GOAL OF THE EXERCISE
Going through the lines below, tally those that include "earlier", and give only the number.

[Opening EXERCISE DATA section]

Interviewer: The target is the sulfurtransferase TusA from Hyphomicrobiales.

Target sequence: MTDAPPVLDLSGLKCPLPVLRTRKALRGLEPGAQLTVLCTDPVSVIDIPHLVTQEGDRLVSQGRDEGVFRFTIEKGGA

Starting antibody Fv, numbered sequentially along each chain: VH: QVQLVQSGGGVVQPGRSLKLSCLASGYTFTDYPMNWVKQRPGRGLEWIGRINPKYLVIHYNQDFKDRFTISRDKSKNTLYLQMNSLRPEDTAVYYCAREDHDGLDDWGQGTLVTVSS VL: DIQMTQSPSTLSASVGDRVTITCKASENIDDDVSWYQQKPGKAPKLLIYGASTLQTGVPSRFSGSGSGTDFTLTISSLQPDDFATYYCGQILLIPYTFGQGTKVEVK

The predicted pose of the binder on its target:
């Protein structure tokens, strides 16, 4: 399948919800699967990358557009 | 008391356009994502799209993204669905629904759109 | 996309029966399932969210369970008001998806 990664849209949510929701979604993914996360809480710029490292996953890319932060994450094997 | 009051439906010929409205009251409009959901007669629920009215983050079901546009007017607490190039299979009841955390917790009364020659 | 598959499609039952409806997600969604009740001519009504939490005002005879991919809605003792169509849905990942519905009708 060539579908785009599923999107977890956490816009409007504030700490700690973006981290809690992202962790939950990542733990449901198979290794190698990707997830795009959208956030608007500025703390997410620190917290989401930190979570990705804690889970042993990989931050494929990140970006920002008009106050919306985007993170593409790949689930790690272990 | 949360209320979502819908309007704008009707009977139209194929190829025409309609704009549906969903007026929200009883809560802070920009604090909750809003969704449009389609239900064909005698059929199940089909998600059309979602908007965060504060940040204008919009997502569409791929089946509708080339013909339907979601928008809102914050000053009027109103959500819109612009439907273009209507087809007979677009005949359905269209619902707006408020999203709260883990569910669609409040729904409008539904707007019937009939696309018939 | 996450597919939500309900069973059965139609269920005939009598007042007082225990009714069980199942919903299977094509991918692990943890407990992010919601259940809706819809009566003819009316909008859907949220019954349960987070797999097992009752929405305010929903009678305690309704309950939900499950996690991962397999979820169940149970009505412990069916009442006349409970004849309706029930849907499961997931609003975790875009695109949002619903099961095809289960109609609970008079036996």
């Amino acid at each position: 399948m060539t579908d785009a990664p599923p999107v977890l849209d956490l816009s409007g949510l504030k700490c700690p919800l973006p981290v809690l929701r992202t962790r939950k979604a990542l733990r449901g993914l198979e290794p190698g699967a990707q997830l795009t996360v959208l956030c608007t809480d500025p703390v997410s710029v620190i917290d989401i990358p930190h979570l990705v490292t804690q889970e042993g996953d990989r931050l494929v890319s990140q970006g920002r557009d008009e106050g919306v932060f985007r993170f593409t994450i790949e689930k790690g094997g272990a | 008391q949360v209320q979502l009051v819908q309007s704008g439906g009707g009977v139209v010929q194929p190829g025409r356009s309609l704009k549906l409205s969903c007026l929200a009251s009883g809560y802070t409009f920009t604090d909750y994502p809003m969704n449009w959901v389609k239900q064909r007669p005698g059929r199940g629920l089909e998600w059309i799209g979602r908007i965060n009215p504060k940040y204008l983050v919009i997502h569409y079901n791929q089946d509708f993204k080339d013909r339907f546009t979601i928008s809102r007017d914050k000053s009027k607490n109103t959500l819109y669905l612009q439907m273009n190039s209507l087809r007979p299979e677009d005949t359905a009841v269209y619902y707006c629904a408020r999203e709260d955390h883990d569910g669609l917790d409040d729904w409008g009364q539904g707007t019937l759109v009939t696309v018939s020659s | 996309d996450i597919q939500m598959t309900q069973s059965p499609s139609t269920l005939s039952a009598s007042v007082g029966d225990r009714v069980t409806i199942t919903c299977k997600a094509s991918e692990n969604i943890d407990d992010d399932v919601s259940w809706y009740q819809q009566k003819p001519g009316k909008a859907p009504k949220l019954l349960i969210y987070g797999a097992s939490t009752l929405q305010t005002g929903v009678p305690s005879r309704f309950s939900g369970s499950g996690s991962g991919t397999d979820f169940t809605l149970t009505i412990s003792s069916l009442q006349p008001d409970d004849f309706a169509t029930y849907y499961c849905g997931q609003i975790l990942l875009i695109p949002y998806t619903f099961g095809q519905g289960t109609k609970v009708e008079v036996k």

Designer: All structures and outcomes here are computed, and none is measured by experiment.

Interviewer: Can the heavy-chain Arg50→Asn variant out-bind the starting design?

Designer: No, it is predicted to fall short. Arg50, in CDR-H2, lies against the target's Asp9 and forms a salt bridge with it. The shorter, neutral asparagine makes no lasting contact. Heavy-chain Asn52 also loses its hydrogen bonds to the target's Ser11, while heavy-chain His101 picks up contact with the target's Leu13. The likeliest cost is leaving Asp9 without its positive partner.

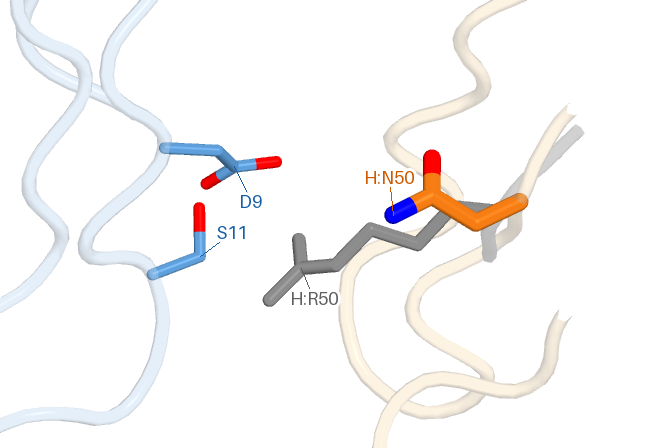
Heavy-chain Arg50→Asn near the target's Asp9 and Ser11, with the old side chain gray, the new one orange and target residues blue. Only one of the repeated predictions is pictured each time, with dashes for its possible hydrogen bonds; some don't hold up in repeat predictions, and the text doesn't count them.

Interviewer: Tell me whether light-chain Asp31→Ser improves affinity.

[Closing EXERCISE DATA section]
[Opening EXERCISE DATA section]

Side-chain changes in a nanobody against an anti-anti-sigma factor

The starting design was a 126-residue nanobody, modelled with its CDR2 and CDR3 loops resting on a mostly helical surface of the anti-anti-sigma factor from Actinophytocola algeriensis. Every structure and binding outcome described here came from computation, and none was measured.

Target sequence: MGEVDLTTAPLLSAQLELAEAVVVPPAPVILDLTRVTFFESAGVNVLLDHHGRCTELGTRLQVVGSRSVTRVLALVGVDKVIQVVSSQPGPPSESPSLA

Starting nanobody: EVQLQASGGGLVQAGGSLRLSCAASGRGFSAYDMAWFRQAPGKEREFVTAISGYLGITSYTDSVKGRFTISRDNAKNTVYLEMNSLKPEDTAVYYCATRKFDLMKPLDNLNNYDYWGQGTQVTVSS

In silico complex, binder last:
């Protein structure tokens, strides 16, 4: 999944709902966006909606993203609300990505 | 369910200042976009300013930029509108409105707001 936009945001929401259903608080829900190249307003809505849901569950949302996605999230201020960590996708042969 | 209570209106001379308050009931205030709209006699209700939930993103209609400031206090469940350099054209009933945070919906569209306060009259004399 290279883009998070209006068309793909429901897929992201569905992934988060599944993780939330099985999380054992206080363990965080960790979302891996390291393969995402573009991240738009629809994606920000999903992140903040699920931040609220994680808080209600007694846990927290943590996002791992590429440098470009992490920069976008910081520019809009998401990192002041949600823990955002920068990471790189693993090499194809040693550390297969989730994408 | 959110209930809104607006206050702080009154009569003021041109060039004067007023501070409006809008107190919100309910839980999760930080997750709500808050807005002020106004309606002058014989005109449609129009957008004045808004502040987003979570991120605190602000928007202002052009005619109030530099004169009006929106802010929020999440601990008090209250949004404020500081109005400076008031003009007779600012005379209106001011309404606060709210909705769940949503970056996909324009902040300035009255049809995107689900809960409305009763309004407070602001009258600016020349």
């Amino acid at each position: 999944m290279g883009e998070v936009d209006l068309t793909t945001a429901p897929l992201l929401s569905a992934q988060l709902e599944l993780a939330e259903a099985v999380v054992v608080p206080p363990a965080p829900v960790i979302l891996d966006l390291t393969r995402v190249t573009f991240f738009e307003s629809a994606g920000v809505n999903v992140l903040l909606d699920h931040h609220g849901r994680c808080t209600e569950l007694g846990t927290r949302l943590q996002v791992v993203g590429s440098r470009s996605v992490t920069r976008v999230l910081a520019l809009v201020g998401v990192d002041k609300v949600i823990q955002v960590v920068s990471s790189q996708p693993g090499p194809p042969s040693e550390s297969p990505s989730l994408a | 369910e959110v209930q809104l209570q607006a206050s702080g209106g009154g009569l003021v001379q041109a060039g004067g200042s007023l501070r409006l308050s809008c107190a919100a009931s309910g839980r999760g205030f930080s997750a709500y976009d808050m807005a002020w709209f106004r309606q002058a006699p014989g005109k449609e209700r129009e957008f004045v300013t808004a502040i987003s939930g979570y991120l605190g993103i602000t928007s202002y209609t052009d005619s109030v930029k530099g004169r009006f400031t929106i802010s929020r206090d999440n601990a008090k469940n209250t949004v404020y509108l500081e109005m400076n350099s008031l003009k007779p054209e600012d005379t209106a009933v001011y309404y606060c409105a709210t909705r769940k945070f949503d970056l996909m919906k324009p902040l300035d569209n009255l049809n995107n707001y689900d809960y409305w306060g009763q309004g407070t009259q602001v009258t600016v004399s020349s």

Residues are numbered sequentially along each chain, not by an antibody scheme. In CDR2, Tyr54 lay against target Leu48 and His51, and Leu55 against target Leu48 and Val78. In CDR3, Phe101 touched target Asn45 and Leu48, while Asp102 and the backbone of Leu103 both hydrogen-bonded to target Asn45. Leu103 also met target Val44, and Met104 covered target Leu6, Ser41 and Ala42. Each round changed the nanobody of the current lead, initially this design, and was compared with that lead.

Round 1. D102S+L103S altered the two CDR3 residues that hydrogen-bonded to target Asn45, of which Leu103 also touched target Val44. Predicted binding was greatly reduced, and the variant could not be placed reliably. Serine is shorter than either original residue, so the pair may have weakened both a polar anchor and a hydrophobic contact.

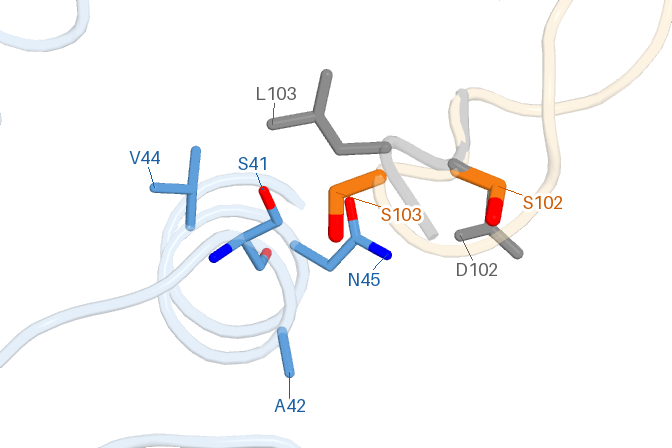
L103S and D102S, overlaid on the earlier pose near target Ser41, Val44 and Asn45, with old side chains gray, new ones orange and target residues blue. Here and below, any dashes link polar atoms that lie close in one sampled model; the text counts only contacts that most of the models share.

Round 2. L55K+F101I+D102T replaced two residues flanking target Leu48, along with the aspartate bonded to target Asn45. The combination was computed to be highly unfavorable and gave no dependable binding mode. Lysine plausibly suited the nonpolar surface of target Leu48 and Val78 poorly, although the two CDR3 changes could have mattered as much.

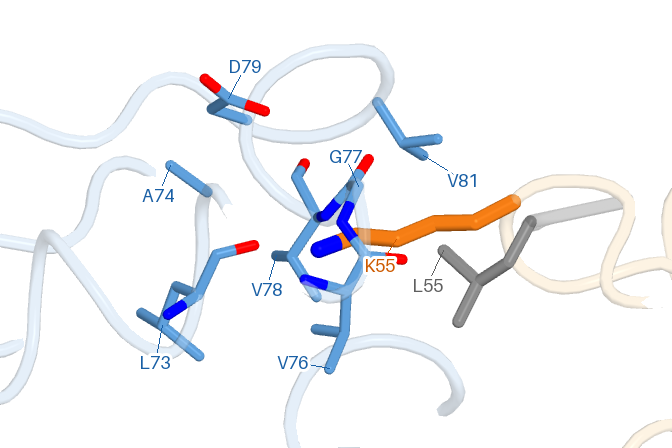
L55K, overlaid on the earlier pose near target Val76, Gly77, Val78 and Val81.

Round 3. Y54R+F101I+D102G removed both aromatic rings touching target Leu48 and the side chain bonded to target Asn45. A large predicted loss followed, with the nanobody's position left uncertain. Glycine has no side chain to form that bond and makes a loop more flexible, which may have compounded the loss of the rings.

[Closing EXERCISE DATA section]
[Opening EXERCISE DATA section]

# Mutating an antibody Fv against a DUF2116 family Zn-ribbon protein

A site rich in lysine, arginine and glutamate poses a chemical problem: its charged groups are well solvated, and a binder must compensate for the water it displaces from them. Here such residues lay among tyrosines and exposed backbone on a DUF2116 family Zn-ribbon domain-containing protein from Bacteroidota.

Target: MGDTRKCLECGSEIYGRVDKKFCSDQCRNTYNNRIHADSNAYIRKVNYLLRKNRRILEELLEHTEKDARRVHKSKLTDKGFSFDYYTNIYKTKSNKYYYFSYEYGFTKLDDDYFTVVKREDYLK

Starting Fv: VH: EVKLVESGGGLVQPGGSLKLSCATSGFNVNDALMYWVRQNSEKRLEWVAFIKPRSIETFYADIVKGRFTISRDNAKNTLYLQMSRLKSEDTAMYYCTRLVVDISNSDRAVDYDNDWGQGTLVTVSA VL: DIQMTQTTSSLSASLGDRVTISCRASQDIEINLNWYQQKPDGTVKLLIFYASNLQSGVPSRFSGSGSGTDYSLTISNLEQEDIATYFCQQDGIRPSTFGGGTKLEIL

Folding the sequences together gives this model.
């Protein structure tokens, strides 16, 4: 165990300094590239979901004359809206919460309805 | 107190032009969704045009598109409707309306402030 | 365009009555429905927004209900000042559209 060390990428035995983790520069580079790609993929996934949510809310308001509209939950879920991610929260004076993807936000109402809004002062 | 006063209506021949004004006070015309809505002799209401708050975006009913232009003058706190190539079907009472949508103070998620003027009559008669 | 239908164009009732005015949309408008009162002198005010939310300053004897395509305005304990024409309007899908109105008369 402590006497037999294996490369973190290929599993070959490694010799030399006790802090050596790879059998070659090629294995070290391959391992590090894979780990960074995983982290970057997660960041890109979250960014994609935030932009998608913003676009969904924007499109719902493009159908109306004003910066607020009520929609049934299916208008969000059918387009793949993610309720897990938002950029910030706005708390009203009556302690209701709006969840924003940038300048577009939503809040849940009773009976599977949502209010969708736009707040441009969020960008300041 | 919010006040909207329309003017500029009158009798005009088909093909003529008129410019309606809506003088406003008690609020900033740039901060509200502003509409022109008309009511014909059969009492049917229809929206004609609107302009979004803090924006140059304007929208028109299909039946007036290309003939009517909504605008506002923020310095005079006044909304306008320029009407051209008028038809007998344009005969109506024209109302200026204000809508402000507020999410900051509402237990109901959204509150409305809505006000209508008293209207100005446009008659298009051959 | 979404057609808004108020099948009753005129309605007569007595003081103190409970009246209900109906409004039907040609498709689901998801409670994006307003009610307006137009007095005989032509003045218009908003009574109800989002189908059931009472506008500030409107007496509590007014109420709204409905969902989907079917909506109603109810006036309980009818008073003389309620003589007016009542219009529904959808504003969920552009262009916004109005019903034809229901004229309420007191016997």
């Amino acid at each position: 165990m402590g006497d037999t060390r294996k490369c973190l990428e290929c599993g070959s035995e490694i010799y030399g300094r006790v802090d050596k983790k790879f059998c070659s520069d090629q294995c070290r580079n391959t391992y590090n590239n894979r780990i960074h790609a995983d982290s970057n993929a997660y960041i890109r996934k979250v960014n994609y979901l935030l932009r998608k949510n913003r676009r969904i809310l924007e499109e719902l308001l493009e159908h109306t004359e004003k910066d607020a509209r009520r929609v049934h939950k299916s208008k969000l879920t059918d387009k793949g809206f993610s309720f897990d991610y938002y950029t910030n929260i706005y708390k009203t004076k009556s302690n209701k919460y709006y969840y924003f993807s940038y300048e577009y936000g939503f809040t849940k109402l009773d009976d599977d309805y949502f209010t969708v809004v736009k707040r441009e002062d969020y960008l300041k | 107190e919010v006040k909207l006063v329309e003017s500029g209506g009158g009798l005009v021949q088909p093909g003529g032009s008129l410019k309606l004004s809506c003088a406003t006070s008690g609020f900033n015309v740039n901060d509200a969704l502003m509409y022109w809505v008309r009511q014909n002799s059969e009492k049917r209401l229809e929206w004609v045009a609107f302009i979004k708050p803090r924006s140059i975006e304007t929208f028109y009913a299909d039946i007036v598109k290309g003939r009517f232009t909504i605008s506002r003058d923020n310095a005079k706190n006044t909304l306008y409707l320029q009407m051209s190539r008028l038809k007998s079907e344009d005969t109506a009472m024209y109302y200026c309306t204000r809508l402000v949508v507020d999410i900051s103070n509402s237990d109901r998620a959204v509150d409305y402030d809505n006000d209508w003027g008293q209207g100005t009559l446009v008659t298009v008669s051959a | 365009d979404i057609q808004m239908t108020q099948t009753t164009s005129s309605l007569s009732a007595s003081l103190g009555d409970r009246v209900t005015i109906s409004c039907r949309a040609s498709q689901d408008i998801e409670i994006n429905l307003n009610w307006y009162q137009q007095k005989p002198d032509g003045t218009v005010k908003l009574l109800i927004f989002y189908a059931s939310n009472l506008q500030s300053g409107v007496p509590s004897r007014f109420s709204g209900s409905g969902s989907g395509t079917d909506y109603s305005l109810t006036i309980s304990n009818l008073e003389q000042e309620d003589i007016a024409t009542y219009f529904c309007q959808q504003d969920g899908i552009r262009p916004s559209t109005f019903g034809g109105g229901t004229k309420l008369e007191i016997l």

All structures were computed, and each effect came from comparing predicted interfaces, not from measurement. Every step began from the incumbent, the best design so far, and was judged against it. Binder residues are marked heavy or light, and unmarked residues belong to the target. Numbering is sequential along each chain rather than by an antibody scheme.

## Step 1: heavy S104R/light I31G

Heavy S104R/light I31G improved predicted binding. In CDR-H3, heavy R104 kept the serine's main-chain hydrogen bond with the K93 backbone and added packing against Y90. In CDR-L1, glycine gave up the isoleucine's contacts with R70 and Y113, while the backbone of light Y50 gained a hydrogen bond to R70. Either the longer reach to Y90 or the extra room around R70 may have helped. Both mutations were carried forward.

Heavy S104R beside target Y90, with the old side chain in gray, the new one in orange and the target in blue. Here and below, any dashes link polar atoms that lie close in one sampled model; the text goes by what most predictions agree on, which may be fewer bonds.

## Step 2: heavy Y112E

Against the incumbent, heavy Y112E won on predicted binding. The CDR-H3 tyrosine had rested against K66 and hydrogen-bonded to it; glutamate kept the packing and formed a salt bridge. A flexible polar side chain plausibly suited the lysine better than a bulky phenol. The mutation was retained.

[Closing EXERCISE DATA section]

OUTPUT FOR THIS TASK
2